• Exercise brief:
Among the entries below, only the lines from the one with "Trial 2, N3Q, was" through the one with "## The loops at either end of the site" are wanted, reproduced exactly. Pictures are not wanted.

• Provided data:
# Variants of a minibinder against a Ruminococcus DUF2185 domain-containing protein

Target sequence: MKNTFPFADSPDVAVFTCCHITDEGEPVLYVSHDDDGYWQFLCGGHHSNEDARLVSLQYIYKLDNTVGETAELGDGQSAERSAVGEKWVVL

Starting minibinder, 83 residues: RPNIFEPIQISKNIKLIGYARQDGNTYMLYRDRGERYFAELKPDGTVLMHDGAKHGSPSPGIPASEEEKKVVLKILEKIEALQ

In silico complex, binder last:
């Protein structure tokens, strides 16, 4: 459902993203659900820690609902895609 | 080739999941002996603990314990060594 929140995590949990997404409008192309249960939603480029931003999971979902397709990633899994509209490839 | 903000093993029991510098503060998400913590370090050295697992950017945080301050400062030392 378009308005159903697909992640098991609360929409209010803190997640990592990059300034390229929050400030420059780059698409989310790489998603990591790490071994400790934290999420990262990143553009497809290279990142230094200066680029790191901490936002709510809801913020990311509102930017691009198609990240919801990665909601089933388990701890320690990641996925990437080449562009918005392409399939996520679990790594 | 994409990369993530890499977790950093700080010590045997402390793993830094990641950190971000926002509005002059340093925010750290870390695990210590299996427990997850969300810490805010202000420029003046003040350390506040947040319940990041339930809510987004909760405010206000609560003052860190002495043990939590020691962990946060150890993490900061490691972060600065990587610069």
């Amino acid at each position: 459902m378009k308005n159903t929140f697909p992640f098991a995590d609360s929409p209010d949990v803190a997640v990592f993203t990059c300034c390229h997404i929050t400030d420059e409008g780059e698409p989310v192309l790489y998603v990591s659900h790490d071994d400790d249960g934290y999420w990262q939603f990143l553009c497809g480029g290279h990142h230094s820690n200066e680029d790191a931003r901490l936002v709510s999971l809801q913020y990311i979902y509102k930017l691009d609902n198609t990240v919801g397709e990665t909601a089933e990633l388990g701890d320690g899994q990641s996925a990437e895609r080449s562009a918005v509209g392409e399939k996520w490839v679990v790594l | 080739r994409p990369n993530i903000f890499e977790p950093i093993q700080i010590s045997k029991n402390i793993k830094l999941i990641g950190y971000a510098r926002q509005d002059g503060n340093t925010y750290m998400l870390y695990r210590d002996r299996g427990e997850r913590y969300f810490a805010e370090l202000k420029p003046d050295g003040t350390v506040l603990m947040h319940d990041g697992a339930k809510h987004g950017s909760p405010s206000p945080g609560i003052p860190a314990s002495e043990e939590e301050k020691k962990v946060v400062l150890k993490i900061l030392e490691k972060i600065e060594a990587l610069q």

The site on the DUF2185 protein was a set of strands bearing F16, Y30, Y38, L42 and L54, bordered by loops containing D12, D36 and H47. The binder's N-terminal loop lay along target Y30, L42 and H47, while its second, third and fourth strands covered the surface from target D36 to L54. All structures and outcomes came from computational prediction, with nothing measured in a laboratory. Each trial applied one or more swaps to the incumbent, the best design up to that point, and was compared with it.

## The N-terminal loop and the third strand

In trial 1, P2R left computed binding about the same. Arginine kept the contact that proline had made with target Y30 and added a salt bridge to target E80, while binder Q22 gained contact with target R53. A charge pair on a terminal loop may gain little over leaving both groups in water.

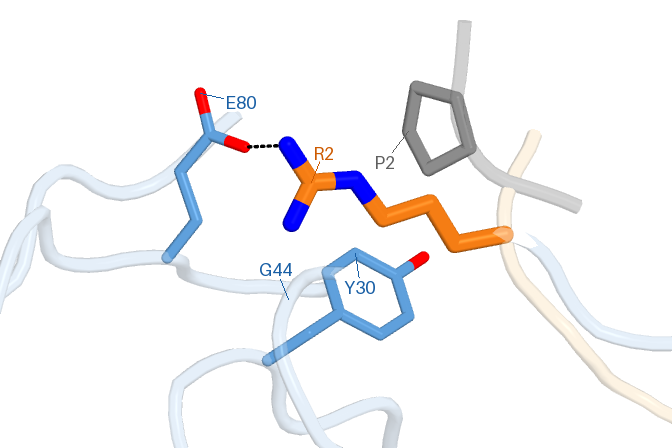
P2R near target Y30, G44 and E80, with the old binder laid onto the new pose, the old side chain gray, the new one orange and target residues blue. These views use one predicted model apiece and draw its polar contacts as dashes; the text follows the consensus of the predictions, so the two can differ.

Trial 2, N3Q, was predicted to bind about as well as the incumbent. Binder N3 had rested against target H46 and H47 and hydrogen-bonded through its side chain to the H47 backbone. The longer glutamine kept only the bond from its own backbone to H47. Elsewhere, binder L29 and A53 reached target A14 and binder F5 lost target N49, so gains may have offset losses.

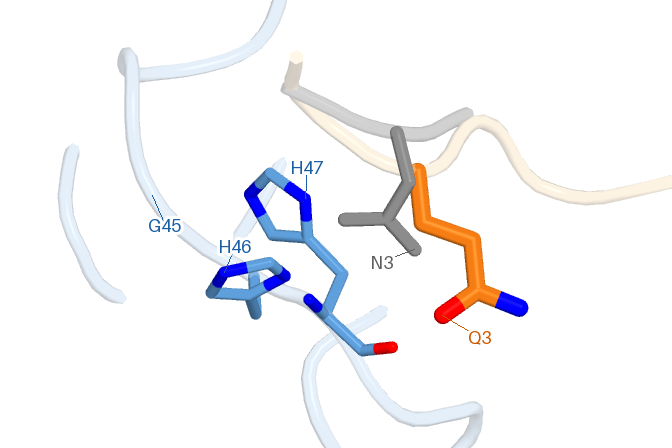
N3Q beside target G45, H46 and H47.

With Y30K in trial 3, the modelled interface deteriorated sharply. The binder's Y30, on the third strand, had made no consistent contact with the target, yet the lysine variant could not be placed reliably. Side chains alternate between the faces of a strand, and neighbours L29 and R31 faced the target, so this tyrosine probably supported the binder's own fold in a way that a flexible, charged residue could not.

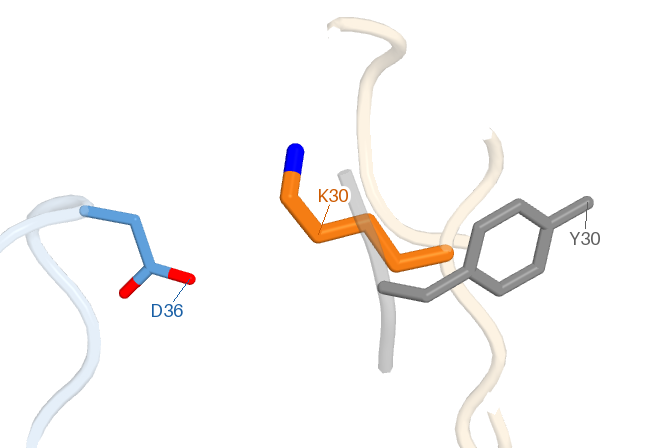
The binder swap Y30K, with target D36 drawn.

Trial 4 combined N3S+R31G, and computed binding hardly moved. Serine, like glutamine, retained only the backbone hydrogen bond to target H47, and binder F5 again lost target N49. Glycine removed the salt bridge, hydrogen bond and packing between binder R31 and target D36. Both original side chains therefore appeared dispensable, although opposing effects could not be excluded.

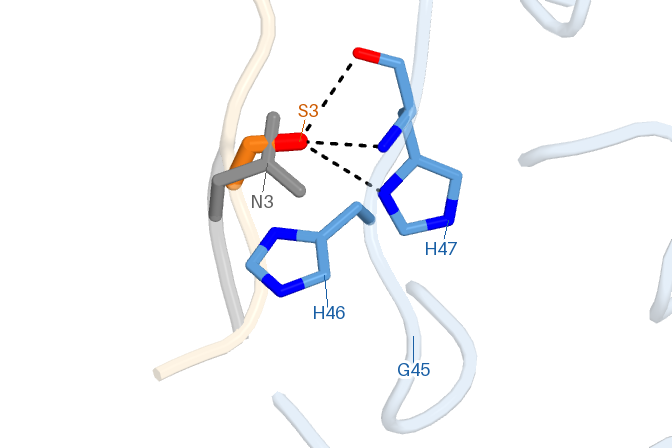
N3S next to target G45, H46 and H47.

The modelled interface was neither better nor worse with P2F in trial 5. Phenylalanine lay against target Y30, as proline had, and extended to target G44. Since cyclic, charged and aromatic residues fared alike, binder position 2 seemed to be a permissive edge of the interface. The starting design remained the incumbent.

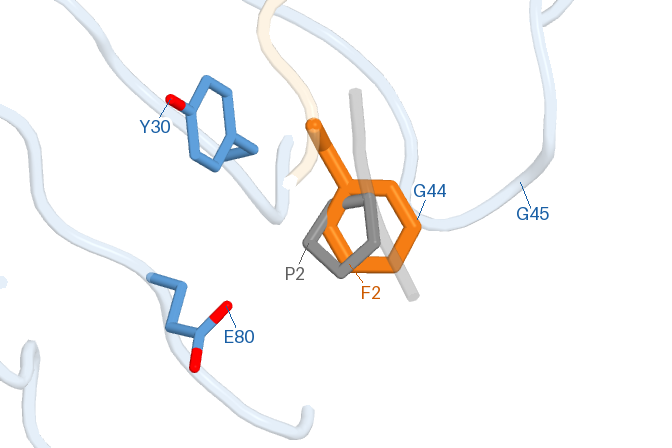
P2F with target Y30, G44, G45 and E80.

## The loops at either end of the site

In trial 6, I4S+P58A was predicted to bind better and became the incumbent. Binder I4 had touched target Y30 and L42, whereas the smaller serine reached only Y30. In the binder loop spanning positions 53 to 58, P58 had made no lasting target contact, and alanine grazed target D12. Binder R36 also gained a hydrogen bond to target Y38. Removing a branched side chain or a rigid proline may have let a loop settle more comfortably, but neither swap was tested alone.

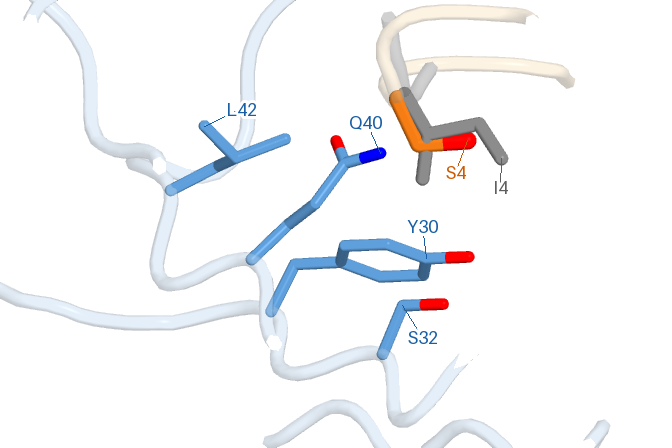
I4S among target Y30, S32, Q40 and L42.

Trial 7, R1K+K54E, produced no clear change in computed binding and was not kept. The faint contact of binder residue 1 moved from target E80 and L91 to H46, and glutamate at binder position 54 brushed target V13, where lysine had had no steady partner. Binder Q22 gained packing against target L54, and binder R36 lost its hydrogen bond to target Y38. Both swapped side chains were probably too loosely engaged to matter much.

• Solved problem:
Trial 2, N3Q, was predicted to bind about as well as the incumbent. Binder N3 had rested against target H46 and H47 and hydrogen-bonded through its side chain to the H47 backbone. The longer glutamine kept only the bond from its own backbone to H47. Elsewhere, binder L29 and A53 reached target A14 and binder F5 lost target N49, so gains may have offset losses.

N3Q beside target G45, H46 and H47.

With Y30K in trial 3, the modelled interface deteriorated sharply. The binder's Y30, on the third strand, had made no consistent contact with the target, yet the lysine variant could not be placed reliably. Side chains alternate between the faces of a strand, and neighbours L29 and R31 faced the target, so this tyrosine probably supported the binder's own fold in a way that a flexible, charged residue could not.

The binder swap Y30K, with target D36 drawn.

Trial 4 combined N3S+R31G, and computed binding hardly moved. Serine, like glutamine, retained only the backbone hydrogen bond to target H47, and binder F5 again lost target N49. Glycine removed the salt bridge, hydrogen bond and packing between binder R31 and target D36. Both original side chains therefore appeared dispensable, although opposing effects could not be excluded.

N3S next to target G45, H46 and H47.

The modelled interface was neither better nor worse with P2F in trial 5. Phenylalanine lay against target Y30, as proline had, and extended to target G44. Since cyclic, charged and aromatic residues fared alike, binder position 2 seemed to be a permissive edge of the interface. The starting design remained the incumbent.

P2F with target Y30, G44, G45 and E80.

## The loops at either end of the site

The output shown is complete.